- January is often a good month for the stock market — but not every year
- Seasonal factors in general may be less reliable than a focus on fundamentals
- Policy changes make 2017 a year to watch
This market anomaly — which also seemed to help small caps — was noticed many years ago and dubbed the January effect. Researchers documented it in the 1970s, and Professor Richard Thaler reviewed their work in a 1987 academic article.
Interestingly, since it became widely known, the January effect has been much less impressive. CNBC looked back at the time period from 1980 to 2014, and found that January had fallen to fourth place for average S&P 500 Index monthly returns. December was the new king of the hill in the CNBC study. Unsurprisingly, this led many to speculate that it was still the January effect, just spread out over a longer period, as investors had learned to stake out positions a month ahead of time.
Seasonal or fundamental?
Market researchers, of course, have sought to find fundamental reasons that could contribute to monthly variations in performance. Much of Professor Thaler’s 1987 essay delves into possible reasons why the phenomenon occurred. Tax-loss selling at the end of one year, followed by new buying in January, seemed like one plausible explanation. Another was that, for retail investors, bonuses paid in December led to new investing during January. These and a variety of other hypotheses had some merit, but none proved conclusive.

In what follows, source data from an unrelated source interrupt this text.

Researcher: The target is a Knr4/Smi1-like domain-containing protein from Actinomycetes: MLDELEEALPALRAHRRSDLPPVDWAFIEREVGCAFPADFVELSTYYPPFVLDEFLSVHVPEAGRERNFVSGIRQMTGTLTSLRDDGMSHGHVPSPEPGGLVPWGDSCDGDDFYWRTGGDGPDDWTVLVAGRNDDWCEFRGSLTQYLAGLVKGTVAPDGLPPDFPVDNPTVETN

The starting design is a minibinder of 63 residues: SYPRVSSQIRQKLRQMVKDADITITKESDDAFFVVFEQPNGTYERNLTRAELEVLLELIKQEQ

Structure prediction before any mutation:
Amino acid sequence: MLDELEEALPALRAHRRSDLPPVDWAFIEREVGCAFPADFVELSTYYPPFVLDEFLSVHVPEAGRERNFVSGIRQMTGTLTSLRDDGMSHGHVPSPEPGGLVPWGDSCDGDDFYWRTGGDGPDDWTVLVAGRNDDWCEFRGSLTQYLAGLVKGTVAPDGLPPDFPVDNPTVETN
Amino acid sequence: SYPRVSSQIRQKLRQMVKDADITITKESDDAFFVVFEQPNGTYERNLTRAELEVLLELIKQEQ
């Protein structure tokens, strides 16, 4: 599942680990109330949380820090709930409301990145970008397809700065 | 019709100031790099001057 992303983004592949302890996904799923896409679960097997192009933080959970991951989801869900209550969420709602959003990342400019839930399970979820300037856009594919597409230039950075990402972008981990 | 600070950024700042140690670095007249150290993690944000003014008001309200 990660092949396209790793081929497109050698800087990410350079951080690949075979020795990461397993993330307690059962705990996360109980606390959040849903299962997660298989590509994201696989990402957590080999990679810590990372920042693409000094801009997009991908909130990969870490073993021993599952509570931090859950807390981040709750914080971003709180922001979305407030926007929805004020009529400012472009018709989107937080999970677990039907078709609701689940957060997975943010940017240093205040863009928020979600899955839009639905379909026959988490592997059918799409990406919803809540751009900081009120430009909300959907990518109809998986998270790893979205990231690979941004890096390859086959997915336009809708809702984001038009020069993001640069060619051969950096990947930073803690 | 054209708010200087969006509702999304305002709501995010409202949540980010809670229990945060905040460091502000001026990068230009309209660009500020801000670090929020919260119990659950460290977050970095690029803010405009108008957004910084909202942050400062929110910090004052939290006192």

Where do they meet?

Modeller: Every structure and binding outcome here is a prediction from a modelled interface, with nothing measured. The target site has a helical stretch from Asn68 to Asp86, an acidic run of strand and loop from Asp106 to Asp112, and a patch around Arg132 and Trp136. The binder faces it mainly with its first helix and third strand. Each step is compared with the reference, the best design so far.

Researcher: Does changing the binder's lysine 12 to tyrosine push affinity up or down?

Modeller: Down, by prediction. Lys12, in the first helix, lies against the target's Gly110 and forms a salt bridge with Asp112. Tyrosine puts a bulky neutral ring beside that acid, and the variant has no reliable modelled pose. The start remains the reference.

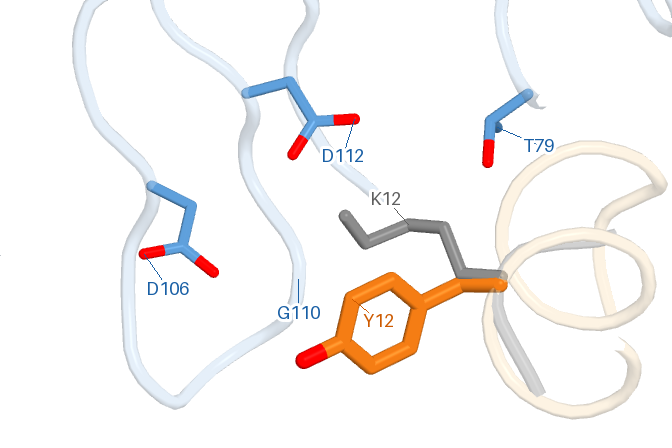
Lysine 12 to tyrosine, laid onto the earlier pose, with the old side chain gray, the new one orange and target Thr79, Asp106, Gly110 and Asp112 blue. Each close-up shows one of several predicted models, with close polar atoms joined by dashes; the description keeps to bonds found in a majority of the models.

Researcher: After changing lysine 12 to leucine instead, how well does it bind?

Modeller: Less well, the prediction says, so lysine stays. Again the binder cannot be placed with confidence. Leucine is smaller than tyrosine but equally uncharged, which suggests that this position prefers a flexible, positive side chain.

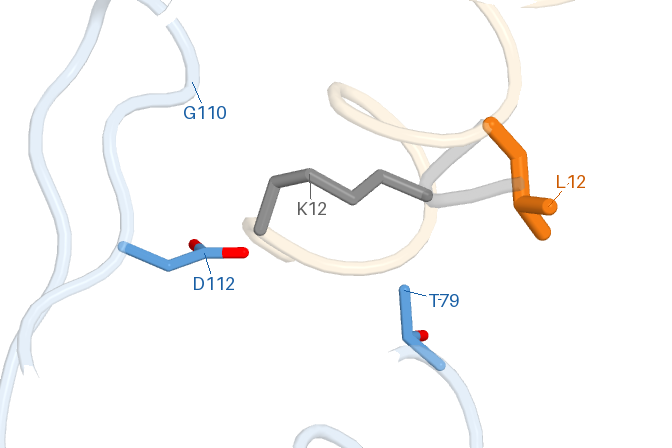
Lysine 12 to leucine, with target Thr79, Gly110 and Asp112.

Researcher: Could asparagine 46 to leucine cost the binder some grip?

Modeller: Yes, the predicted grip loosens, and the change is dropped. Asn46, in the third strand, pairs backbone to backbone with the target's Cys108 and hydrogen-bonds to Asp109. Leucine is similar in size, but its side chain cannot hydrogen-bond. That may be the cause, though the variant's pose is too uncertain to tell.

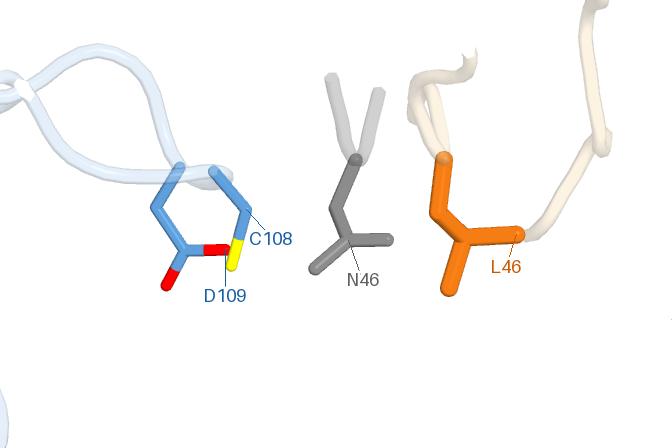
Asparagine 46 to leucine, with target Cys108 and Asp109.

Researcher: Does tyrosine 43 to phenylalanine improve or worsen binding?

One takeaway is that a market anomaly can emerge and present an attractive opportunity for vigilant investors. To take advantage of such opportunities, it might be best to go beyond the calendar and have a research system in place for constantly monitoring markets, companies, and economic data. Active investing means a constant hunt for finding valuable insights, but also having a research framework for continually questioning assumptions with new data.
This January, Trump matters
The year 2017 is no ordinary one for the markets. January started on a positive note with the market near record highs, continuing one of the longest bull market runs in history. The market has also moved up quickly since election day, when it became clear that Republicans would control both Congress and the White House and offer plans to facilitate business activity.
Changes to policy under the new Trump administration may include tax and regulatory reforms that could be positive for growth and supportive for corporate earnings. But it’s important to remain aware of the contingencies in this outlook. Some ingredients in the policy prescription, such as a different approach to trade agreements, could be adverse for growth. Also, the process of pushing legislation through Congress can both take time and produce some unexpected outcomes. And, last, the Federal Reserve is monitoring the policy details with a watchful eye to anticipate any inflationary impact.
January could set the tone for the year, or the market's apparent optimism for new policies could give way to uncertainty or impatience. It's worthwhile to have an active research approach that is alert to both growth potential and risk.